1 hour) electrical stimulation of the SPG during an acute CH. Headaches were spontaneously present at the time of stimulation or were triggered with agents known to trigger clusters headache in each patient. A standard percutaneous infrazygomatic approach was used to place a needle at the ipsilateral SPG in the pterygopalatine fossa under fluoroscopic guidance. Electrical Palbociclib supplier stimulation was performed using a temporary stimulating electrode. Stimulation was performed at various settings during maximal headache intensity. Results.— Five patients had CH during the initial evaluation.

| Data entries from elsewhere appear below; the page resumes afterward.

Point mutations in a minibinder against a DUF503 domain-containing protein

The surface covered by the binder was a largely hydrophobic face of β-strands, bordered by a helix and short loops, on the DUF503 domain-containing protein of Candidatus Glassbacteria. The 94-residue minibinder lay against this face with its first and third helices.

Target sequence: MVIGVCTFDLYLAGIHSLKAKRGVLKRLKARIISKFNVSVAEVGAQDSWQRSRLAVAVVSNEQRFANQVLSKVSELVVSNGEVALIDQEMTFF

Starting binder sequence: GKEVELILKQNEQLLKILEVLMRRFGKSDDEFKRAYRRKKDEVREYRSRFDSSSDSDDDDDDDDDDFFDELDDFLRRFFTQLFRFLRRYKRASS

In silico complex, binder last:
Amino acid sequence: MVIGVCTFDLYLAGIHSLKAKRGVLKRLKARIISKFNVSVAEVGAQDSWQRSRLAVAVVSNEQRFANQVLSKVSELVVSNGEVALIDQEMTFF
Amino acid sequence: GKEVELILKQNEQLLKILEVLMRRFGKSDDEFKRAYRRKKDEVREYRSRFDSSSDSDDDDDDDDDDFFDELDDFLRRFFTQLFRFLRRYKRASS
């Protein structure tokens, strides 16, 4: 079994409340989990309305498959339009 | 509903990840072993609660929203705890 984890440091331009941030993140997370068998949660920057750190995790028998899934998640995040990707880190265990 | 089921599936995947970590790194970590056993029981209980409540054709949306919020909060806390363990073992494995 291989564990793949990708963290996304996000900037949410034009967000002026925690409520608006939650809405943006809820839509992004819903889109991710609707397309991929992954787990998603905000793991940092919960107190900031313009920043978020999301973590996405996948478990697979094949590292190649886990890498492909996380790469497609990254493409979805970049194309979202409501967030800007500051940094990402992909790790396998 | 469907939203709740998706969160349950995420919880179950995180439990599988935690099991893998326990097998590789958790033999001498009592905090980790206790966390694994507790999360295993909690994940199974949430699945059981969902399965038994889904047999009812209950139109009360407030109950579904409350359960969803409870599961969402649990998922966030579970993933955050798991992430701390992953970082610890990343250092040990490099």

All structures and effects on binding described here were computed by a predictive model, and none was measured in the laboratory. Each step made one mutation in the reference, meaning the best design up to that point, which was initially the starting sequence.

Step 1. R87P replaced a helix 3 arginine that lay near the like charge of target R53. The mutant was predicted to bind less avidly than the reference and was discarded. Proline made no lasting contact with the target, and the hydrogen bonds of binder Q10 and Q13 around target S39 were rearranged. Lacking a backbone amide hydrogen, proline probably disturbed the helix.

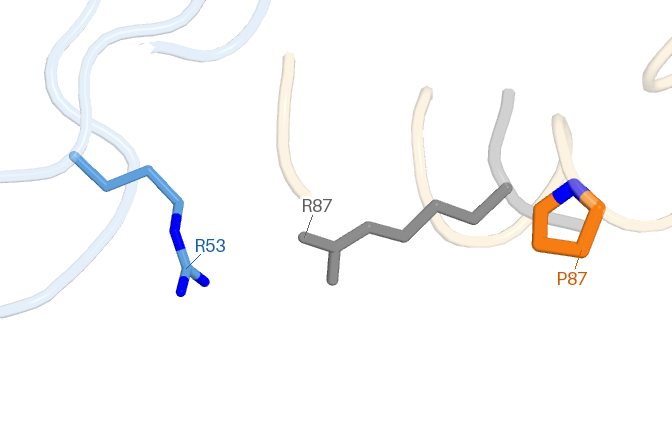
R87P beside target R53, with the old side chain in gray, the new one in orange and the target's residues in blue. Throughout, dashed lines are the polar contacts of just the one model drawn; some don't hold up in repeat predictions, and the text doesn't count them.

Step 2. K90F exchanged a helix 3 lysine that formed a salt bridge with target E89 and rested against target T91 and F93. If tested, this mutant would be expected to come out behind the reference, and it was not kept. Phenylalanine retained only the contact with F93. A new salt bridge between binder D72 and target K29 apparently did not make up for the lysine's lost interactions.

Three returned 3 months later for a second evaluation. There were 18 acute and distinct CH attacks

with clinically maximal visual analog scale (VAS) intensity of 8 (out of 10) and above. SPG stimulation resulted in complete resolution of the headache in 11 attacks, partial resolution (>50% VAS reduction) in 3, and minimal to no relief in 4 attacks. Associated autonomic Rebamipide features

of CH were resolved in each responder. Pain relief was noted within several minutes of stimulation. Conclusion.— Sphenopalatine ganglion stimulation can be effective in relieving acute severe CH pain and associated autonomic features. Chronic long-term outcome studies are needed to determine the utility of SPG stimulation for management and prevention of CH. “
“Serotonin (5-hydroxytryptamine)1B/1D agonists are vasoconstrictors that can affect coronary and cerebral arteries. Retrosternal chest, arm, and jaw pain following triptan use is generally attributed to “triptan sensations” and dismissed as noncardiac. However, triptans narrow normal coronary arteries and occasionally trigger vasospasm. They are contraindicated in atherosclerotic vascular disease. Part 1 of this review examines the relationship of medications used in migraine with the likelihood of causing vasospasm or vasoconstriction, and the triggering of cardiac arrhythmias. We report an illustrative case of polymorphic ventricular tachyarrhythmia, electrocardiogram changes consistent with cardiac ischemia, and acquired corrected QT interval lengthening following oral sumatriptan in a 53-year-old migraineur without risk factors for coronary artery disease (CAD).